►
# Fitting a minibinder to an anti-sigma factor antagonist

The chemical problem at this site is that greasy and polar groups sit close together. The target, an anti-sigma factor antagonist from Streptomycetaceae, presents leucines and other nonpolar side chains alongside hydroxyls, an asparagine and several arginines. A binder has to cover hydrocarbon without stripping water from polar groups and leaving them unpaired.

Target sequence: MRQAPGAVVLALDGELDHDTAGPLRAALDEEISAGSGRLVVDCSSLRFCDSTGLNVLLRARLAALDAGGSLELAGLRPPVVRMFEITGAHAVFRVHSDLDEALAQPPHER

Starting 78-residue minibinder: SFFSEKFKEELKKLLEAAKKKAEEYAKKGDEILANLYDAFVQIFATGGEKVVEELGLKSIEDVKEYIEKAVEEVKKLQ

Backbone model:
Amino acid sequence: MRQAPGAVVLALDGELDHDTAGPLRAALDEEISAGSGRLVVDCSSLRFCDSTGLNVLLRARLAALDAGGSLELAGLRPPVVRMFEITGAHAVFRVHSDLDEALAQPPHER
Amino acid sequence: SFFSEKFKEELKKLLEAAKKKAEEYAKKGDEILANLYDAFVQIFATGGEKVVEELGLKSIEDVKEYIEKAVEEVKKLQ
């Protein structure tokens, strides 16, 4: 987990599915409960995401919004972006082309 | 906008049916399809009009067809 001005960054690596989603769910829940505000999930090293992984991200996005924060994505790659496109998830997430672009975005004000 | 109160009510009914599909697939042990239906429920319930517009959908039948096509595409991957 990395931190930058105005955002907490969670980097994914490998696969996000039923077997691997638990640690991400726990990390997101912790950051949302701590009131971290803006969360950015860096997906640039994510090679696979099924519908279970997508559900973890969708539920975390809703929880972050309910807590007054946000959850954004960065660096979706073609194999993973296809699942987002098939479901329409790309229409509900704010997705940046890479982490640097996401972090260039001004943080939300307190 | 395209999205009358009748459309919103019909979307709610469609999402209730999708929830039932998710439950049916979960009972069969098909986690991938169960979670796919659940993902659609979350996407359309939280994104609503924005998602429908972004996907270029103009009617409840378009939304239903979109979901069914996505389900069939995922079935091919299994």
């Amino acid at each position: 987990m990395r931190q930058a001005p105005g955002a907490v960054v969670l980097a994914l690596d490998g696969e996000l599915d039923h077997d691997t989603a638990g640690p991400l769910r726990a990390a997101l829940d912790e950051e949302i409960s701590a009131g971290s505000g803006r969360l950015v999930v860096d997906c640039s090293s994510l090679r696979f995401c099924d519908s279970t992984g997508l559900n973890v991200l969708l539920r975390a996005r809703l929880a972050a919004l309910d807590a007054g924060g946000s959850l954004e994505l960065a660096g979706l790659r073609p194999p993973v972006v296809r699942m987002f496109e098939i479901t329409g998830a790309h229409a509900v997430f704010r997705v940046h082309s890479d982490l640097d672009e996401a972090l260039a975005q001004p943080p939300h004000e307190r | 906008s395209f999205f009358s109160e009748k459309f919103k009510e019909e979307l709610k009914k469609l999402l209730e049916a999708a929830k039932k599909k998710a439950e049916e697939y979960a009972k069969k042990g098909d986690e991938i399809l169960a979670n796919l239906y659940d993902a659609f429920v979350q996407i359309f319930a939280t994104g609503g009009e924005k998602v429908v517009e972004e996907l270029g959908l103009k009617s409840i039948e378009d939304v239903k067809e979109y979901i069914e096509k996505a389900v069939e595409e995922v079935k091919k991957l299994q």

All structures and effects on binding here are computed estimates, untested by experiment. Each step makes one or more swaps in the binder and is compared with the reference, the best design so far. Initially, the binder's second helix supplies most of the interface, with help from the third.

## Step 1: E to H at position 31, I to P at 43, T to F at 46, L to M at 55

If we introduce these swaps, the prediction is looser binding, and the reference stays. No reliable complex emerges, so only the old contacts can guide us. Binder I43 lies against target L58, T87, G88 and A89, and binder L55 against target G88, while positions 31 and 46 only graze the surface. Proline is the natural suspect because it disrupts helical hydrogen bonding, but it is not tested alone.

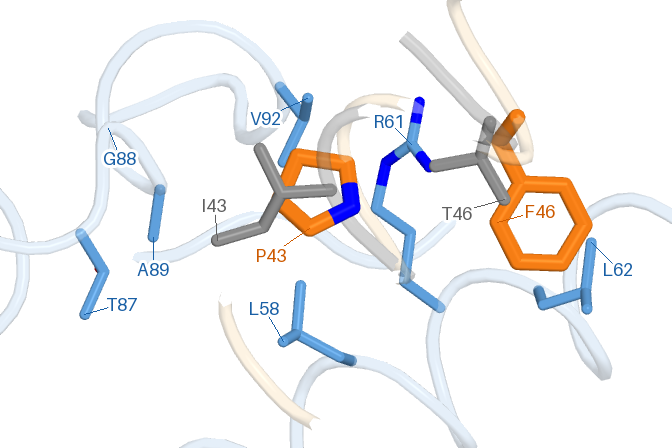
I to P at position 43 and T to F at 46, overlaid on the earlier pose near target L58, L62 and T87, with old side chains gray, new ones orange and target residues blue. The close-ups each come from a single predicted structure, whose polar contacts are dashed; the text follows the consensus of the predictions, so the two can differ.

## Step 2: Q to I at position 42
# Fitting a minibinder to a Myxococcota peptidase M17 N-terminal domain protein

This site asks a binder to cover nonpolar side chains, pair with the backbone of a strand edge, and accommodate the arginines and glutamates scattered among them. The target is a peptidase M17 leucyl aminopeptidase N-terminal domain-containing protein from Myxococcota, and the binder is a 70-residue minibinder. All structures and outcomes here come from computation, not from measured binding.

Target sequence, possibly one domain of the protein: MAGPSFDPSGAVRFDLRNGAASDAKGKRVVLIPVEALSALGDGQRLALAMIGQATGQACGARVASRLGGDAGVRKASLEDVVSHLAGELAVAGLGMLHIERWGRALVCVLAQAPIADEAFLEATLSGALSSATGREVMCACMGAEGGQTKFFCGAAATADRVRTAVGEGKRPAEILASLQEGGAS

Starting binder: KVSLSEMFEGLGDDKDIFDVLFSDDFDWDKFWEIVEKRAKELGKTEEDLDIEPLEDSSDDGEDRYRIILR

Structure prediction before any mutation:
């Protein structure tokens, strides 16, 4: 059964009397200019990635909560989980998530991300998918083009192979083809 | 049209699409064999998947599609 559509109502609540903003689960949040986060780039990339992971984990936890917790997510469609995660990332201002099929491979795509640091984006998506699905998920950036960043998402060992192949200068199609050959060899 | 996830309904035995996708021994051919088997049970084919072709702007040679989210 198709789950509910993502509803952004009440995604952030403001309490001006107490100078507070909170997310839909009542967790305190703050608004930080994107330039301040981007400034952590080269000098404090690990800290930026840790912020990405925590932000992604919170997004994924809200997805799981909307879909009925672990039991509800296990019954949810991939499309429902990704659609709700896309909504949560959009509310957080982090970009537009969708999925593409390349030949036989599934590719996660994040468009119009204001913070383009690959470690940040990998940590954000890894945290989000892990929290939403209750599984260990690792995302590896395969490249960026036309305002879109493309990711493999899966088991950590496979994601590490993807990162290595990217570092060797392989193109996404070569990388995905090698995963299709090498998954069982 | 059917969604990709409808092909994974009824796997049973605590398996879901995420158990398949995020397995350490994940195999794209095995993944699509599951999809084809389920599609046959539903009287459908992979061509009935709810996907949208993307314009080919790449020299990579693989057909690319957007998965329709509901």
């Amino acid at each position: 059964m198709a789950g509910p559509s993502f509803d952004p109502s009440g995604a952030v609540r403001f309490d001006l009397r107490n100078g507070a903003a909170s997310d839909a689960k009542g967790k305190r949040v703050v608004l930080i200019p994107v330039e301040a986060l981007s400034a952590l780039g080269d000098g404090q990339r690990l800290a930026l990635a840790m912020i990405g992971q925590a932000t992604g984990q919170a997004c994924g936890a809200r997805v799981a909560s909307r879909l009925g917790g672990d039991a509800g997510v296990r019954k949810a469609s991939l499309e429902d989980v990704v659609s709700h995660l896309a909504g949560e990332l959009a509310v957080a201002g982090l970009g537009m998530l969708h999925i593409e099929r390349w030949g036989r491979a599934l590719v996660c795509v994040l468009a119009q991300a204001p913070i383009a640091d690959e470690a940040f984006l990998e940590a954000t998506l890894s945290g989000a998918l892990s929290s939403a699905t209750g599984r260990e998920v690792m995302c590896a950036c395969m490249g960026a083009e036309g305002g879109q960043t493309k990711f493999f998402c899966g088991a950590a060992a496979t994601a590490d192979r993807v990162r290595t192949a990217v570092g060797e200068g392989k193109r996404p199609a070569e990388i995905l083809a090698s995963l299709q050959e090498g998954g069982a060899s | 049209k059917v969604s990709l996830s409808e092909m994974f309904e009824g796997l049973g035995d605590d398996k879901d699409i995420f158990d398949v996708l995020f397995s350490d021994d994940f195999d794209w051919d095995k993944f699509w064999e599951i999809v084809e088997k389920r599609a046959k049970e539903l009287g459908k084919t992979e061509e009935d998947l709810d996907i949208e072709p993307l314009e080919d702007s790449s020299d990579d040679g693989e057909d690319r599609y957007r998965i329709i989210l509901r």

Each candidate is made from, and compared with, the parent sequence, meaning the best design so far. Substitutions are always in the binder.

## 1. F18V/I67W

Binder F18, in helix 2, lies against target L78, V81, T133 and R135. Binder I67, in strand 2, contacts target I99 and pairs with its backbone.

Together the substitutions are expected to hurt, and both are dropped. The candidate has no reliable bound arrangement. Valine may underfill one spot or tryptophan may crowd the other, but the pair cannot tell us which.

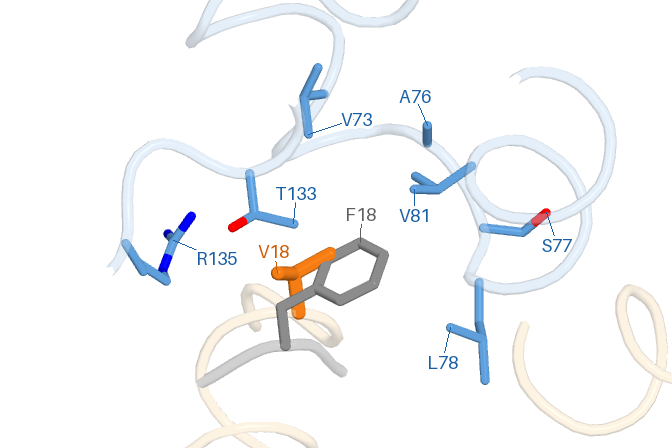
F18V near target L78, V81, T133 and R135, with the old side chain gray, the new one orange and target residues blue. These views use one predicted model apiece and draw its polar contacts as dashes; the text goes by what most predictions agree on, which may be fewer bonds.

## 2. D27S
◄
| PROBLEM DETAILS |
In the entries above, find the line containing "## 1. F18V/I67W", then please retype it and every line after it through the last, exactly as written, omitting pictures.

| EXERCISE OUTPUT |
## 1. F18V/I67W

Binder F18, in helix 2, lies against target L78, V81, T133 and R135. Binder I67, in strand 2, contacts target I99 and pairs with its backbone.

Together the substitutions are expected to hurt, and both are dropped. The candidate has no reliable bound arrangement. Valine may underfill one spot or tryptophan may crowd the other, but the pair cannot tell us which.

F18V near target L78, V81, T133 and R135, with the old side chain gray, the new one orange and target residues blue. These views use one predicted model apiece and draw its polar contacts as dashes; the text goes by what most predictions agree on, which may be fewer bonds.

## 2. D27S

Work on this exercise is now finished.